Infinity Train rumbled onto Cartoon Network in August 2019 with an intriguing premise: a girl unwillingly sucked into an adventure on train where every car is a different universe with different rules, and every other prisoner has a glowing number on their hand. Like most of the wandering residents, she just wants to get home, and she spends the first season exploring the train and trying to understand why she’s there.
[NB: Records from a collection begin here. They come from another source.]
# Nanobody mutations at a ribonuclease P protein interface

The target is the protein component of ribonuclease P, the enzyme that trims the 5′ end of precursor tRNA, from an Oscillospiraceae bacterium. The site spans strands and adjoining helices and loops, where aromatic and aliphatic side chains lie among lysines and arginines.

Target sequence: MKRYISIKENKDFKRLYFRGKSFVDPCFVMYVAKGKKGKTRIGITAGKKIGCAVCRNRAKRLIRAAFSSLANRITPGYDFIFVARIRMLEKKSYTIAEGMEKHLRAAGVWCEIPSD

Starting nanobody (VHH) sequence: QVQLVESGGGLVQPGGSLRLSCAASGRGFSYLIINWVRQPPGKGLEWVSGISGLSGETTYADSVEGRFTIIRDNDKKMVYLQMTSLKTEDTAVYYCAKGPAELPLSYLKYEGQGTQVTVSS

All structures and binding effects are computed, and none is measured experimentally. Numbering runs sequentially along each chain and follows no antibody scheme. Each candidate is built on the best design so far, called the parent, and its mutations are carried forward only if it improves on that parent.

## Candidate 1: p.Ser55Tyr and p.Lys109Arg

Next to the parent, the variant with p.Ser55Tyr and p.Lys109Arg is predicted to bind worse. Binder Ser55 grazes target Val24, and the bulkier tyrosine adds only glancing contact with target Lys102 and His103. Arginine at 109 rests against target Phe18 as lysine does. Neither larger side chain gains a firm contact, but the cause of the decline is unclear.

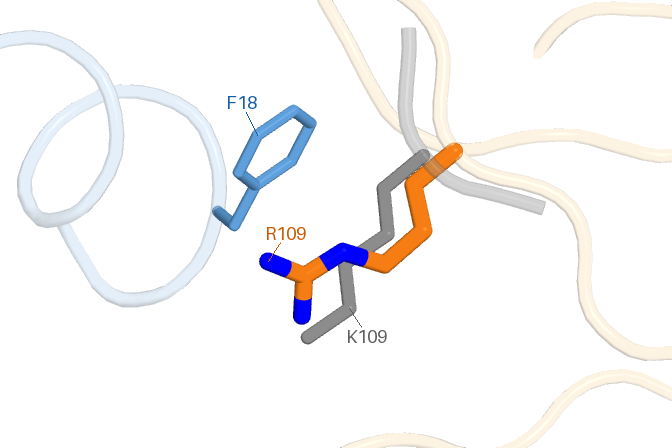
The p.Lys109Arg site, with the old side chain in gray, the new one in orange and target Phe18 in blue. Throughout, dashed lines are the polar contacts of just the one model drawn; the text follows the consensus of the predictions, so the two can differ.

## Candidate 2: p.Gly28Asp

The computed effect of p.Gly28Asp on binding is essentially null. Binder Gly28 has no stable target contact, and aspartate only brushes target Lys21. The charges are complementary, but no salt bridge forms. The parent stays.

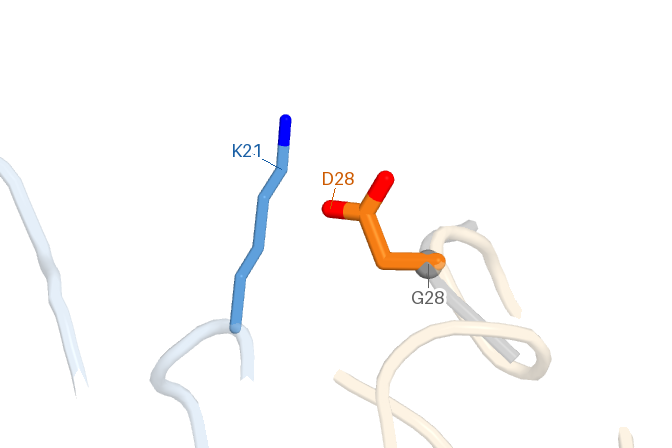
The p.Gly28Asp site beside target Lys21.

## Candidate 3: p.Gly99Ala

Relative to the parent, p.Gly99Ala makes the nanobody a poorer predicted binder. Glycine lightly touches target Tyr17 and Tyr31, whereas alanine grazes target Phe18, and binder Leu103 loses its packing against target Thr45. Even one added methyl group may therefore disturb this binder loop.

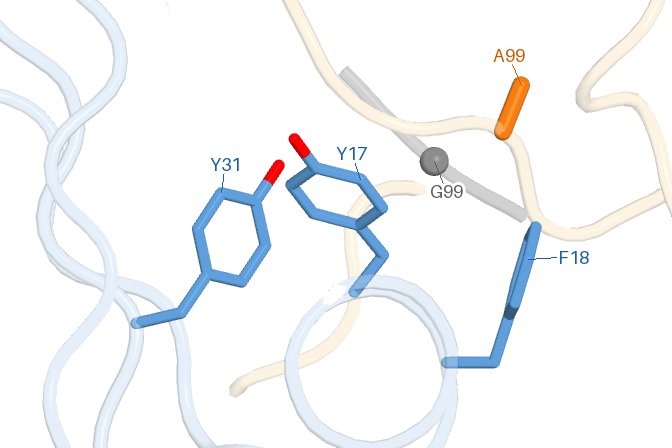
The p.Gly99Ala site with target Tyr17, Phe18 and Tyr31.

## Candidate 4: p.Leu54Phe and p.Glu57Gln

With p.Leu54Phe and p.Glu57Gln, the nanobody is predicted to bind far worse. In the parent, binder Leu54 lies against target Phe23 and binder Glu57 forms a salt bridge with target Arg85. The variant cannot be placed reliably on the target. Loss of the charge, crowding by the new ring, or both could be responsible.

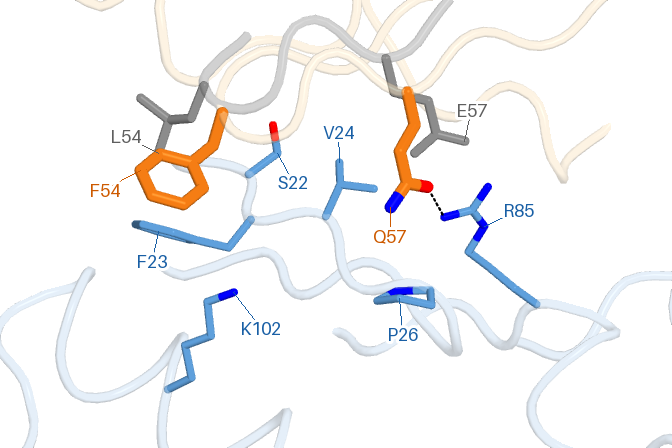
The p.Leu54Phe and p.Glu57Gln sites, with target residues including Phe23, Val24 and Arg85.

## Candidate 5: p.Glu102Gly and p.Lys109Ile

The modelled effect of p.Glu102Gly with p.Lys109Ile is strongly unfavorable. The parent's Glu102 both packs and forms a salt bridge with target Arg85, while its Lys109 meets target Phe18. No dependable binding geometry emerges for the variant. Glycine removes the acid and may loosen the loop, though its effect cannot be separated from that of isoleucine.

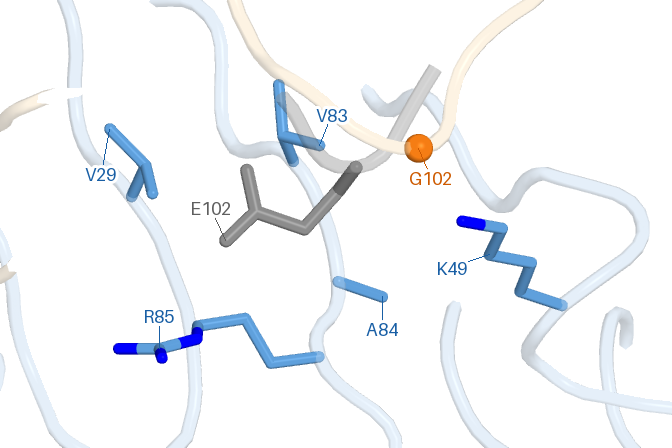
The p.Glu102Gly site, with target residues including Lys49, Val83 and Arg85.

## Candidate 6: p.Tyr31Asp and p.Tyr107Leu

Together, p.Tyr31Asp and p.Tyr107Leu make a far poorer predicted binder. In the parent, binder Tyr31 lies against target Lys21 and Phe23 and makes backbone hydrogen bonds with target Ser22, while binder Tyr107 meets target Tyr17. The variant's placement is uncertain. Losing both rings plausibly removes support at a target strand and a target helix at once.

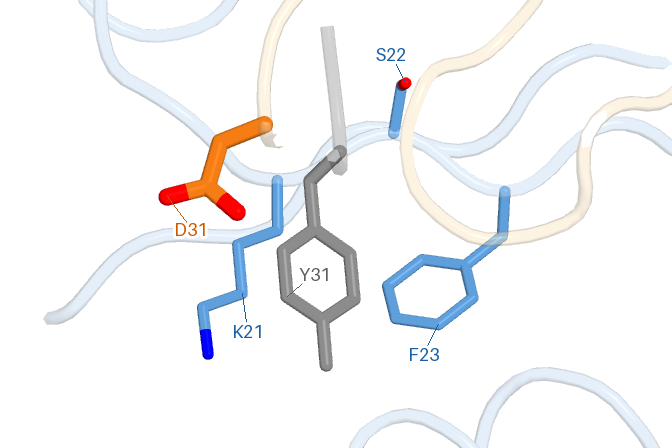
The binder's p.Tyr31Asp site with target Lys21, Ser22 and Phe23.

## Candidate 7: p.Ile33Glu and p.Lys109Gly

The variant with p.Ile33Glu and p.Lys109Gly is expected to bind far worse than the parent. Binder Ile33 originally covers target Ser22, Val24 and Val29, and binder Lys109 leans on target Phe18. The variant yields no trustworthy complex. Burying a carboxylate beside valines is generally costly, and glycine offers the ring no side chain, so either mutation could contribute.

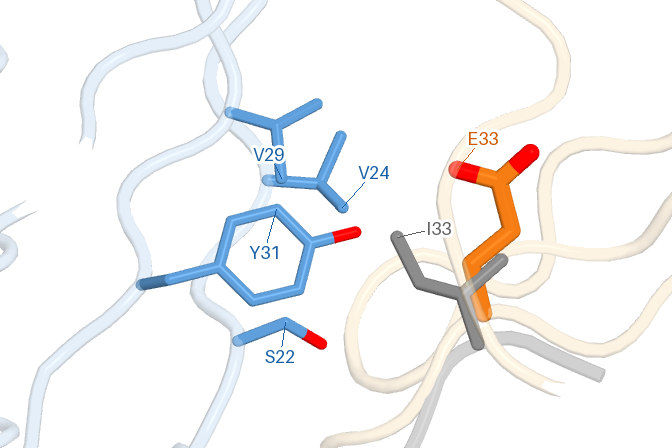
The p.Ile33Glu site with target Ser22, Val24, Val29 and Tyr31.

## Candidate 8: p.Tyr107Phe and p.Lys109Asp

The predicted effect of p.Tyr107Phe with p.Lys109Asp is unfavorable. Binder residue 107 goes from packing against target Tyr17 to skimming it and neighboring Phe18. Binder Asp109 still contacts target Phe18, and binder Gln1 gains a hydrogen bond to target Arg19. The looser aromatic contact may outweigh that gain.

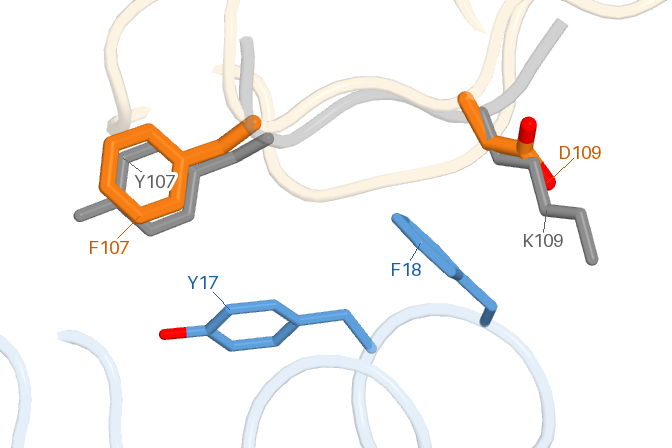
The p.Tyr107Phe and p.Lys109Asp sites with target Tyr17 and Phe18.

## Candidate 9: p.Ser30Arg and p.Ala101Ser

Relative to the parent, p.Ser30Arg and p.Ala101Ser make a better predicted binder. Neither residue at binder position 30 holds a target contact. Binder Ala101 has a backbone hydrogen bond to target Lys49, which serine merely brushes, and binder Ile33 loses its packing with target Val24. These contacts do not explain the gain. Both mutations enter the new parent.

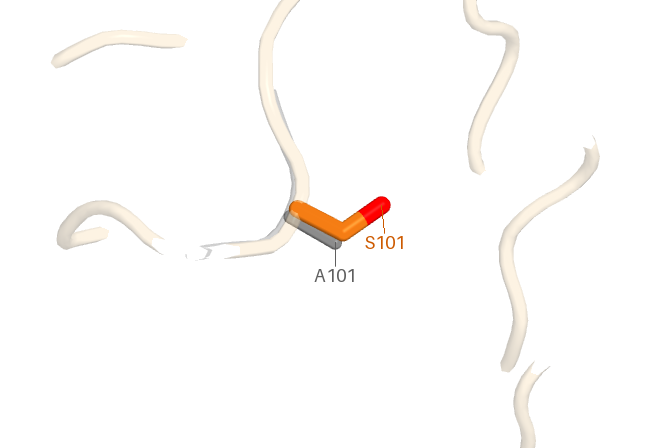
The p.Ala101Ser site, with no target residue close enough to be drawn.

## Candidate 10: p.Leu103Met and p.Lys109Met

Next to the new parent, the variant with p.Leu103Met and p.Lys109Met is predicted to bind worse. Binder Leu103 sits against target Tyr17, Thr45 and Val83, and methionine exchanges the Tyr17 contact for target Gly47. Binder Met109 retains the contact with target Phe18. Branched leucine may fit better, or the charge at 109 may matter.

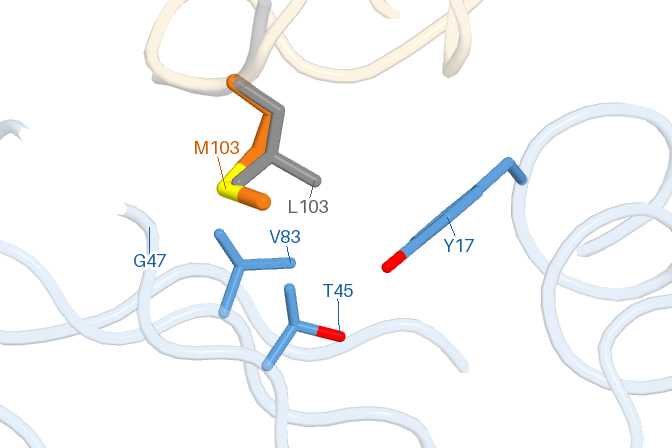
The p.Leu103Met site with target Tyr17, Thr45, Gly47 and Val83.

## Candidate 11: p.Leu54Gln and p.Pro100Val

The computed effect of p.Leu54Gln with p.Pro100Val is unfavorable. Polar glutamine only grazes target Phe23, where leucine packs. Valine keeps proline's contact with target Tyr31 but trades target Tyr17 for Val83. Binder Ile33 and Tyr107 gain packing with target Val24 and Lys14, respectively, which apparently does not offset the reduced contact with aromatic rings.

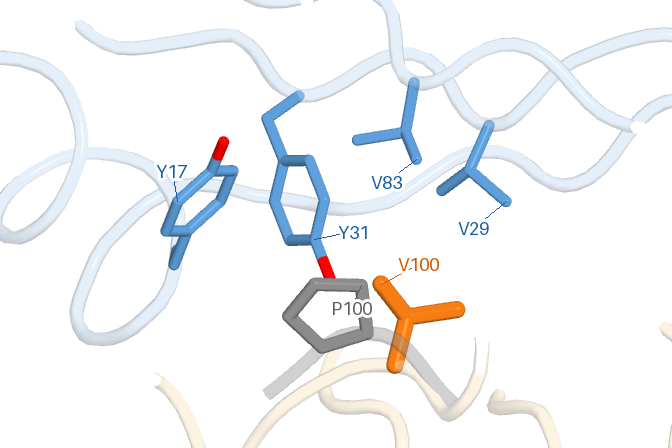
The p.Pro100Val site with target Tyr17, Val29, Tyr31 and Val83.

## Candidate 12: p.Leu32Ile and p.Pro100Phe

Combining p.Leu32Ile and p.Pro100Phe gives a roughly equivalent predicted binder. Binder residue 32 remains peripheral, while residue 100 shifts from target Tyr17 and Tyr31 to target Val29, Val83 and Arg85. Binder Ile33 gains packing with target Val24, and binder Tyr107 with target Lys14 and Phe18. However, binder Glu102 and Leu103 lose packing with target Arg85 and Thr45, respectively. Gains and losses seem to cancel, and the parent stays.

The first season set up the train, and with each subsequent season, creator Owen Dennis has built on that first story, exploring more of the mysteries that make the train work, and telling more complex stories about the characters who board it. After Infinity Train landed on HBO Max for a third season, there were rumors that the series had been canceled. But in March, Dennis revealed that season 4 was on the way — and that while he and the team had enough stories planned for eight seasons, this will be the last one made.
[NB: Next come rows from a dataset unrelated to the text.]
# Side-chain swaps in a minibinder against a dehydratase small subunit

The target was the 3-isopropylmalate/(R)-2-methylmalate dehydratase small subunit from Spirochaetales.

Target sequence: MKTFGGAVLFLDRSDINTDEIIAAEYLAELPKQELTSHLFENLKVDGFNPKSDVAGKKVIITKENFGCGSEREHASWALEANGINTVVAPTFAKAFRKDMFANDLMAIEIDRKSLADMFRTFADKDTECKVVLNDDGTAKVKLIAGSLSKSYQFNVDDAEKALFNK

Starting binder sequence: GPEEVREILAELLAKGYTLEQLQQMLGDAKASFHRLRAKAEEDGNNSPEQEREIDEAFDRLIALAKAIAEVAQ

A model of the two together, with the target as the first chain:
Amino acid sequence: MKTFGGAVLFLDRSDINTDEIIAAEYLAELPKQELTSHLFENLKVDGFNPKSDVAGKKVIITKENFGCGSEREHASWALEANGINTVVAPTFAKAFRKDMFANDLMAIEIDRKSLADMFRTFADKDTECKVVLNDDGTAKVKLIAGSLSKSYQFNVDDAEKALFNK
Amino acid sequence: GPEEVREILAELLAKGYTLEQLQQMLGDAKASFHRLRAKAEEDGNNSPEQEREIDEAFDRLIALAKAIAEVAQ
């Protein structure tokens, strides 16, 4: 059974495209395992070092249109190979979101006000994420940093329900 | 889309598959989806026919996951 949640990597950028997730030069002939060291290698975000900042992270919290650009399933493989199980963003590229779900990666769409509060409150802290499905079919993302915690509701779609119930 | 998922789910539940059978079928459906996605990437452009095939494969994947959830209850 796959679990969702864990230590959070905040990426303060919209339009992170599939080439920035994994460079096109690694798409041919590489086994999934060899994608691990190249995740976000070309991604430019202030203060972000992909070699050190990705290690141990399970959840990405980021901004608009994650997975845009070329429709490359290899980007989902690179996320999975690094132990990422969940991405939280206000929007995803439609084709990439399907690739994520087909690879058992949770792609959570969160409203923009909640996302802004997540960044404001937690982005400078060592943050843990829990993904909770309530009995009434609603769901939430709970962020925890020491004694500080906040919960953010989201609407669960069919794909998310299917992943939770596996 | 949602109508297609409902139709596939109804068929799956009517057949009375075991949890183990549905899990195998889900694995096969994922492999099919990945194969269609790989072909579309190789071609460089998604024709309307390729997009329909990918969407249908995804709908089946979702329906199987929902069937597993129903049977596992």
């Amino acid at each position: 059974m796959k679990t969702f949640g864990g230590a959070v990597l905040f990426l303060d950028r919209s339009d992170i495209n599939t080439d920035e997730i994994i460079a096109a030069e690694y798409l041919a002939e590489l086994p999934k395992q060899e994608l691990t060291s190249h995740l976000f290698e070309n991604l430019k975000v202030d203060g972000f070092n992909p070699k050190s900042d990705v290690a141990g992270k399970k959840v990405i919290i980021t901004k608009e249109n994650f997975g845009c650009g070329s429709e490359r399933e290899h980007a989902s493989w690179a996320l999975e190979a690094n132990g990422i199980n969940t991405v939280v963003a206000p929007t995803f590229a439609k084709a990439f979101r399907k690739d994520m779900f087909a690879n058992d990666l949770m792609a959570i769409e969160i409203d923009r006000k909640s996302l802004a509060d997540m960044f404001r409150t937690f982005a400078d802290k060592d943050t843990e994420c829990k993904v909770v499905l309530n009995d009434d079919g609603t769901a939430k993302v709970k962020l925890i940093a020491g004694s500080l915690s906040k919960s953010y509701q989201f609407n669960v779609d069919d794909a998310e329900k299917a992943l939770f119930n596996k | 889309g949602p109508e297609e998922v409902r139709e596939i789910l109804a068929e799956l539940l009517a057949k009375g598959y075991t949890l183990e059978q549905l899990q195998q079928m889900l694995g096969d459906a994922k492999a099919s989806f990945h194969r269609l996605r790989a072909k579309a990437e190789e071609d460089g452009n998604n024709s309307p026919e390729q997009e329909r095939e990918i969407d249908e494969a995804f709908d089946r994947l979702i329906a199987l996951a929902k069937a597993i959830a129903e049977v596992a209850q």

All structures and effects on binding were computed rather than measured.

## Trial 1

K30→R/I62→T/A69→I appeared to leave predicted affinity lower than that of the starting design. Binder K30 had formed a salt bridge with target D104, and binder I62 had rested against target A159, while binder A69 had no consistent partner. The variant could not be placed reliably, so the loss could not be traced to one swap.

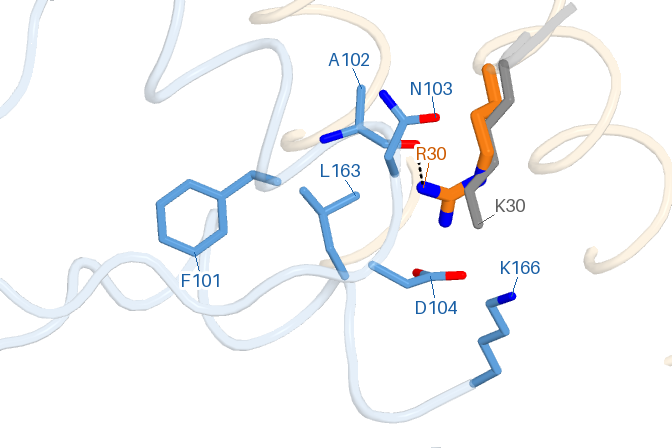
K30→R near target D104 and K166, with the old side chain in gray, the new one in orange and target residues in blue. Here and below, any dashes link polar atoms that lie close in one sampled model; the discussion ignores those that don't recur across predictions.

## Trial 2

Even with all the lingering questions, this final season of Infinity Train (subtitled Duet) doesn’t divulge any new, shocking revelations about the train in the same way the show’s previous seasons did. In fact, more so than ever, the mechanics of the train take a back seat to the relationship between the protagonists. As with the previous installment, the two main characters have a pre-existing relationship that gets tested on the train. But while Book 3 was a tragedy, unraveling a toxic friendship, Book 4 focuses on rebuilding its central relationship after it fractures.
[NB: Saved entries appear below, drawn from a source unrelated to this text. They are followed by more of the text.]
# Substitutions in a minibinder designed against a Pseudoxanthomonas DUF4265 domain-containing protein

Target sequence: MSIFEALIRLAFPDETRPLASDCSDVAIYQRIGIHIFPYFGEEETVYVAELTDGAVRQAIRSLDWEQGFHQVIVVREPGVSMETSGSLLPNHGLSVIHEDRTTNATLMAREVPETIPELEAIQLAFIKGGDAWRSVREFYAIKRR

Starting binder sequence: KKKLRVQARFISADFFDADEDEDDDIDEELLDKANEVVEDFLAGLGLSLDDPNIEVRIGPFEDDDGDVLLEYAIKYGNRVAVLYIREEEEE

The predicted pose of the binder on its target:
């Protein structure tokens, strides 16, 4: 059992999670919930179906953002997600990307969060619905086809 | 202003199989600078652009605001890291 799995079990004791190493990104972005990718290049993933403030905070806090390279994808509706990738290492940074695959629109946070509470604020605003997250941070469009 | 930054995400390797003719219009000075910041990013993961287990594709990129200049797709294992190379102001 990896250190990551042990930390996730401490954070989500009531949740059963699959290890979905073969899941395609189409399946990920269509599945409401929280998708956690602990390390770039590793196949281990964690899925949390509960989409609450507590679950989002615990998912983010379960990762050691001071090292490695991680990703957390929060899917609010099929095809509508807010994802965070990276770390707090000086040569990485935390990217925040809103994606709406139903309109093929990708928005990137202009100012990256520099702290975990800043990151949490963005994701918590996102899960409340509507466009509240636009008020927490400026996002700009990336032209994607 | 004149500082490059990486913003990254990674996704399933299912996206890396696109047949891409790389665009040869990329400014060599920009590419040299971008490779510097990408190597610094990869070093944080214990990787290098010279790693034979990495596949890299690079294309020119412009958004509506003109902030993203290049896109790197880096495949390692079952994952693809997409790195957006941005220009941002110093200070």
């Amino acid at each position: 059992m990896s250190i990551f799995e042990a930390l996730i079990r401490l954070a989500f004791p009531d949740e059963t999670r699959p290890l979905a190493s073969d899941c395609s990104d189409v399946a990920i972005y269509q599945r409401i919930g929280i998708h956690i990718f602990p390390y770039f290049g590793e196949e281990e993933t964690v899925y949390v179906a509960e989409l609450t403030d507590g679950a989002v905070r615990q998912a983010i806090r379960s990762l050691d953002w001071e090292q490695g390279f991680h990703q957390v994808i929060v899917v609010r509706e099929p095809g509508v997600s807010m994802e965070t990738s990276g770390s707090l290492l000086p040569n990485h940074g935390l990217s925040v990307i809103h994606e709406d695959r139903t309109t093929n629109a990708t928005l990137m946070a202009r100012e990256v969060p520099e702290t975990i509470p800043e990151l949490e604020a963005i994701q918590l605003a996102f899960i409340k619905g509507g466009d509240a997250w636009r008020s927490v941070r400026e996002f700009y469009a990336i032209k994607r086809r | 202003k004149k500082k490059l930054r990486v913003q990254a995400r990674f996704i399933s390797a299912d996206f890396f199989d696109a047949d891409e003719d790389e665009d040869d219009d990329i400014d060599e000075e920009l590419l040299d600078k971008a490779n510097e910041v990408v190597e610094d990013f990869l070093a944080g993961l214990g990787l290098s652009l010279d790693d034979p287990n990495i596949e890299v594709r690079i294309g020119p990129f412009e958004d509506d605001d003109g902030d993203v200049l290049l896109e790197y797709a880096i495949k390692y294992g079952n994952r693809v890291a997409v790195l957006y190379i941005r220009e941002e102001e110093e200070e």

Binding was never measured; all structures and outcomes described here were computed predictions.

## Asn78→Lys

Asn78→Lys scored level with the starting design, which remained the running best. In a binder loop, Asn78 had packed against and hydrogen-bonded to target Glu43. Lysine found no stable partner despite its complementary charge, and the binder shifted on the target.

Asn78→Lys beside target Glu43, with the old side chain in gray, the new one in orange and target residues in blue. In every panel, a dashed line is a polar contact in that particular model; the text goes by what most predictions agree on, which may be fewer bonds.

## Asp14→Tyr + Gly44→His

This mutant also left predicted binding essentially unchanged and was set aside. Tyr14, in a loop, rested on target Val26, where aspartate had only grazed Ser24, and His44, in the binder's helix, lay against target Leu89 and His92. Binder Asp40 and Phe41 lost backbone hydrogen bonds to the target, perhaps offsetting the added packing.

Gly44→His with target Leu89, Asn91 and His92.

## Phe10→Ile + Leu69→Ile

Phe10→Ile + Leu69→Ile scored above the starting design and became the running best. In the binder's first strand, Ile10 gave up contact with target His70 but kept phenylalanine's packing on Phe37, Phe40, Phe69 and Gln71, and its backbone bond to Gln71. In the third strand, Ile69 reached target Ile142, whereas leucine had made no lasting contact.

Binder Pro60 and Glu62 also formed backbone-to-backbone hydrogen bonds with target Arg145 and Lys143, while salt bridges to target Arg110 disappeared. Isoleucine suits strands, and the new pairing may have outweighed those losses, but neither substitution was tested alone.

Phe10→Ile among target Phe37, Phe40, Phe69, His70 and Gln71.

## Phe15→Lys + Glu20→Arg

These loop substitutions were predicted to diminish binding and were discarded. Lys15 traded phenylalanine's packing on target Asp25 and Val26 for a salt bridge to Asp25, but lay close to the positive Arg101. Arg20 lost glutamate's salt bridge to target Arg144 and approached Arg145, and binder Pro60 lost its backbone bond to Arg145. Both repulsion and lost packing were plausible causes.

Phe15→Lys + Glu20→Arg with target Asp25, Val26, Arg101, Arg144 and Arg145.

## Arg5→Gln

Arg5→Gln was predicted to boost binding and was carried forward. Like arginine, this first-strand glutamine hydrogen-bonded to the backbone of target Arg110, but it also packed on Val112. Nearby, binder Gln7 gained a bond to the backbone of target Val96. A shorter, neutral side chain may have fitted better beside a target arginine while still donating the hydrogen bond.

The result is the show’s most emotional season, and also its most heartwarming. Duet speaks to the ethos at the core of Infinity Train: that we all have a chance to do better and get better.
[Ed. note: This review contains minor setup spoilers for season 4 of Infinity Train.]
The passengers this time around are two best friends: free-spirited Ryan and responsible Min-Gi. In their childhood, both boys dreamed of becoming rock stars, but while Ryan sets off on a cross-country tour to try and make it big, Min-Gi works at a local chain restaurant and prepares for college. The action kicks off when Ryan books a gig in New York and returns home to persuade Min-Gi to come with him. After an argument, they wind up aboard the mysterious train in matching grey jumpsuits, sporting matching glowing numbers on their hands. According to train denizen Kez, a bubbly, floating, talking concierge bell, two passengers coming aboard at the same time with the same number is basically unheard of.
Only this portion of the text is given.